杜晓迪道:“他们当然不是坏人……咦,你这样一说,我才发现,我爸明明是个工人,怎么一转眼就变成资本家了?”
“资本家只是一个职业,无所谓好坏。只有为富不仁的资本家,才是坏人。像你男朋友这样的资本家,就是好人。”冯啸辰用尽量简单的语言向杜晓迪解释道。
80年代的中国,正处在新旧两种体制和两种观念的变革过程之中。许多后世的人们觉得司空见惯的事情,在这个年代里还显然那么惊世骇俗。投机倒把、资本家、剥削等等带着政治意味的概念,还残留在相当一部分人的脑子里,甚至为人所不耻。但冯啸辰知道,再过上两三年,社会上的观念就会发生激烈的变化,中国将进入“十亿人民九亿商”的全民大创业时代。
杜晓迪无疑属于思想比较保守的那一批人,她只是一个普通工人,在国企里长大,在国企里工作,受到外界商业经济的熏陶极少。冯啸辰既然把她带出来了,自然就要对她进行一些市场观念的启蒙。今天他带杜晓迪来参加这个股东会议,就是想让她亲身体验一下商场的氛围。

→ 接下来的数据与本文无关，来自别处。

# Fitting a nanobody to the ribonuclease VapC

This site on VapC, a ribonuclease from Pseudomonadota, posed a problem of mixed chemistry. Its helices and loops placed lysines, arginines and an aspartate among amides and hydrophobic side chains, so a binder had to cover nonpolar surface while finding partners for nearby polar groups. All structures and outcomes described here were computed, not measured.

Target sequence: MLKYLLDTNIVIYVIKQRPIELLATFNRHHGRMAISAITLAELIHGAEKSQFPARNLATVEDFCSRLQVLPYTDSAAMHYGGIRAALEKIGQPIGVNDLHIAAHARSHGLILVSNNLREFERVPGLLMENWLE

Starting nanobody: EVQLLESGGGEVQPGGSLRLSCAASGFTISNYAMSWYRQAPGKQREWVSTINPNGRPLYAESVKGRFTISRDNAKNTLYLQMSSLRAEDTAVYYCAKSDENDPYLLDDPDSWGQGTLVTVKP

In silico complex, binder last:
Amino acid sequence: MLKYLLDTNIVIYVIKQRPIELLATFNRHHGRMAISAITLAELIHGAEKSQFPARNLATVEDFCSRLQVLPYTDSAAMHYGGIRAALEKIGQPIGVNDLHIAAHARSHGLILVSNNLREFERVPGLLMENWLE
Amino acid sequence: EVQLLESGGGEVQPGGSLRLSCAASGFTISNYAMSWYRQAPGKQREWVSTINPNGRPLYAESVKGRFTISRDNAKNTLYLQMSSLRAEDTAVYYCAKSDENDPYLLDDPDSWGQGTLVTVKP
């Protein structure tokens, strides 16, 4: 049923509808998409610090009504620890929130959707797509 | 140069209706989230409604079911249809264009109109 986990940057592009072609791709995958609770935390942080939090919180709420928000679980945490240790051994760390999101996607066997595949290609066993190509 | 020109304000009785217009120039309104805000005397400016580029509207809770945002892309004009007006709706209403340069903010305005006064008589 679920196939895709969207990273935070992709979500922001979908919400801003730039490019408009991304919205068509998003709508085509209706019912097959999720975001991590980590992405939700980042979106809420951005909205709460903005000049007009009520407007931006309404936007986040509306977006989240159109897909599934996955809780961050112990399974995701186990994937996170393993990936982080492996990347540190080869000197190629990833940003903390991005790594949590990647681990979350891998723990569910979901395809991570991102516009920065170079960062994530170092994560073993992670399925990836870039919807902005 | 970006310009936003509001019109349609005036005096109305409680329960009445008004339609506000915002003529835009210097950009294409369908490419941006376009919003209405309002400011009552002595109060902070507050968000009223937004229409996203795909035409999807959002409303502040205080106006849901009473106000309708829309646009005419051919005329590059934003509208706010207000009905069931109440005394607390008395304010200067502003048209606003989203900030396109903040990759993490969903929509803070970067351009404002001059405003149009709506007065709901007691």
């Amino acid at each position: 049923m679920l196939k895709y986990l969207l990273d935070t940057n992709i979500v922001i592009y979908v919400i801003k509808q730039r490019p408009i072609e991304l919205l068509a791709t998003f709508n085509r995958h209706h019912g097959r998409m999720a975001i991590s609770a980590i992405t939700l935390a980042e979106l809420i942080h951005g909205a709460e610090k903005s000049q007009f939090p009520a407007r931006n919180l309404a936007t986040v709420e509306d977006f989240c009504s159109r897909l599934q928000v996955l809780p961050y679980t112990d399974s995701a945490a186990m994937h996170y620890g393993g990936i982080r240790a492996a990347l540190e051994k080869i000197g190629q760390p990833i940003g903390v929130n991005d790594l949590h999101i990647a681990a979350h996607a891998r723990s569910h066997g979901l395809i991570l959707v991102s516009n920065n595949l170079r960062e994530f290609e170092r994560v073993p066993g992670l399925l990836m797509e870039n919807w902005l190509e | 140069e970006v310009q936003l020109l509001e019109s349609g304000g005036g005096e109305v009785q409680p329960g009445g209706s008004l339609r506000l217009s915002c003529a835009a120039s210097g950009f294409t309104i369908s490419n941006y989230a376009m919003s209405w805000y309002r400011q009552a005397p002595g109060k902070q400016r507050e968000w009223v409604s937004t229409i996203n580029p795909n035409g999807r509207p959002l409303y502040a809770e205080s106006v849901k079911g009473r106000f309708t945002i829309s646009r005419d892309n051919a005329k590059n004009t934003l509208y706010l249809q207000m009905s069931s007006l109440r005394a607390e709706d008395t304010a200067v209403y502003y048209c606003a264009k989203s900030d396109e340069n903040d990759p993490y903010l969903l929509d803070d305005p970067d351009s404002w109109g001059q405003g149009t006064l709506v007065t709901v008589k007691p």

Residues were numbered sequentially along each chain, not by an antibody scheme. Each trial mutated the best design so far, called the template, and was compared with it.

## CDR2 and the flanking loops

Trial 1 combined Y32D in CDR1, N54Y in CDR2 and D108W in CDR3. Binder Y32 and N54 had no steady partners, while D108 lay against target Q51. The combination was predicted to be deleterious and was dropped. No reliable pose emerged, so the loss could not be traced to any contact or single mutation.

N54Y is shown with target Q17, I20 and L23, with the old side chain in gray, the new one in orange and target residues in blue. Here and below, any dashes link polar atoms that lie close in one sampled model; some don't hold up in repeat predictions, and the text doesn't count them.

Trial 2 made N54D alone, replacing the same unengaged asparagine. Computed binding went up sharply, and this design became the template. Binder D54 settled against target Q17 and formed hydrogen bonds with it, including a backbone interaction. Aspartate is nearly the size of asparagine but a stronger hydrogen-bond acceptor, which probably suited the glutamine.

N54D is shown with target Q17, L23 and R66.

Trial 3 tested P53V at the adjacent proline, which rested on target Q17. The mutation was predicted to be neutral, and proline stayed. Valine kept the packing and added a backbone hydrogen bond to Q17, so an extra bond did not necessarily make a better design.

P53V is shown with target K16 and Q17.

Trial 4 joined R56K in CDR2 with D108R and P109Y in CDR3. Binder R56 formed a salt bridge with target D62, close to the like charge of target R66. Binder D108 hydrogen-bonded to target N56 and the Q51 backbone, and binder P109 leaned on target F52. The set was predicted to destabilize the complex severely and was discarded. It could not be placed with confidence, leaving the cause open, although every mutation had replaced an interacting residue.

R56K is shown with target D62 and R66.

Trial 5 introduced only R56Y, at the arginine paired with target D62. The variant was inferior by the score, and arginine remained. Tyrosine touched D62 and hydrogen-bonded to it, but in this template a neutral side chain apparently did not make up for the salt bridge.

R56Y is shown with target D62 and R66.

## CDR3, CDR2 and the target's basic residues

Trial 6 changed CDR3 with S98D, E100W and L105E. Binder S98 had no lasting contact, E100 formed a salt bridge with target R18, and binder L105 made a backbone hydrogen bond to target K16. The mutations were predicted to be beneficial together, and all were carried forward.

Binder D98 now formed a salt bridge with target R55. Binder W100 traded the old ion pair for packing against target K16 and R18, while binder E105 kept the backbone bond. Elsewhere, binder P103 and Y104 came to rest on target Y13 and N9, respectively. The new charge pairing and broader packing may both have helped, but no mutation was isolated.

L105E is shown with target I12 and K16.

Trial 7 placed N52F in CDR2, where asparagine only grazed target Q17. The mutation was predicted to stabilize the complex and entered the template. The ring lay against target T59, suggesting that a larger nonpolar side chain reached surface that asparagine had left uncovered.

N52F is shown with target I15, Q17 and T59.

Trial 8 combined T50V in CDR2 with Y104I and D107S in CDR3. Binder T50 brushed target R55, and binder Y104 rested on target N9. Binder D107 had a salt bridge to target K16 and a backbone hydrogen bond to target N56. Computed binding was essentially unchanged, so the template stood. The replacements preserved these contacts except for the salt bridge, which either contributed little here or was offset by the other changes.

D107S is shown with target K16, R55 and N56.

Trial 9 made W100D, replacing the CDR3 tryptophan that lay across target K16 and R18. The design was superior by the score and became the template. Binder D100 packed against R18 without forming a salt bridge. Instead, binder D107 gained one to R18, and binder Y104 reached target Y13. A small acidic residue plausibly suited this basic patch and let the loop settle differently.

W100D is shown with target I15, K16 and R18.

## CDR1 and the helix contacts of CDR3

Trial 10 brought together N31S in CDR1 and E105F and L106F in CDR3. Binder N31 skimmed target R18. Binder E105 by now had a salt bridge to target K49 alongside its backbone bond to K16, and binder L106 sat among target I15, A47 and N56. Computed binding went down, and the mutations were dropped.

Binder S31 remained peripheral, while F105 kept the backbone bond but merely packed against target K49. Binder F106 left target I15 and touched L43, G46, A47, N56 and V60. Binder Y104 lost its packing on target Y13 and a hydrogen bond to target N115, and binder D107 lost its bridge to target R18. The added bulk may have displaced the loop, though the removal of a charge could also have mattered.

“其实,说我们是资本家,也不准确。更确切地说,我们是一群企业家。”冯啸辰重新斟酌了一下用词,继续说道:“比如陈姐,她并没有多高的文化,过去也没有当过厂长经理,但却有一个企业家的天份。我最早请陈姐出来一起开饭馆,只是觉得她比较稳重,同时还有很好的手艺,却没想到她的经营才能也这么高。春天酒楼在短短几年时间内,就做到了这样的规模,非常不容易。如果是在一家国有企业里,你觉得陈姐这样的人,有可能会有这样的机会吗?”
杜晓迪摇了摇头,她自己是在国企里工作的,对于国企里的论资排辈深有体会。她很清楚,如果陈抒涵是在国企里工作,现在恐怕也就是一个普通工人而已,不会有人把这么大的一个产业交给她去打理,她的经营才能只会埋没在人群之中。
“国营企业有国营企业的责任,同时也有自己的局限性。国企的经营要对国家负责,很多时候就会受到各种条条框框的影响,不能随着经理人的个人好恶行事。而民营资本就不同了,我信得过陈姐,就可以把酒楼交给她经营,而不需要征求其他人的意见。也许我的眼光有问题,选错了人,那么遭受损失的也就是我自己,不会影响到国家的利益。同样,国企要选择一个新的经营方向,也要非常慎重,要按照一定的决策程序去做事。而民营企业则可以凭着企业家的敏感去进行选择,虽然可能存在一些风险,但同时也不容易错过机遇。”
冯啸辰滔滔不绝地说着。杜晓迪一开始还听得挺认真,慢慢就有些倦了。冯啸辰说的这些道理,其实都挺直白的,杜晓迪有生活阅历,并不难理解这些观念。至于更深层次的一些意义,就不是杜晓迪有兴趣关心的内容了,她本质上只是一个痴迷于技术的年轻女工而已。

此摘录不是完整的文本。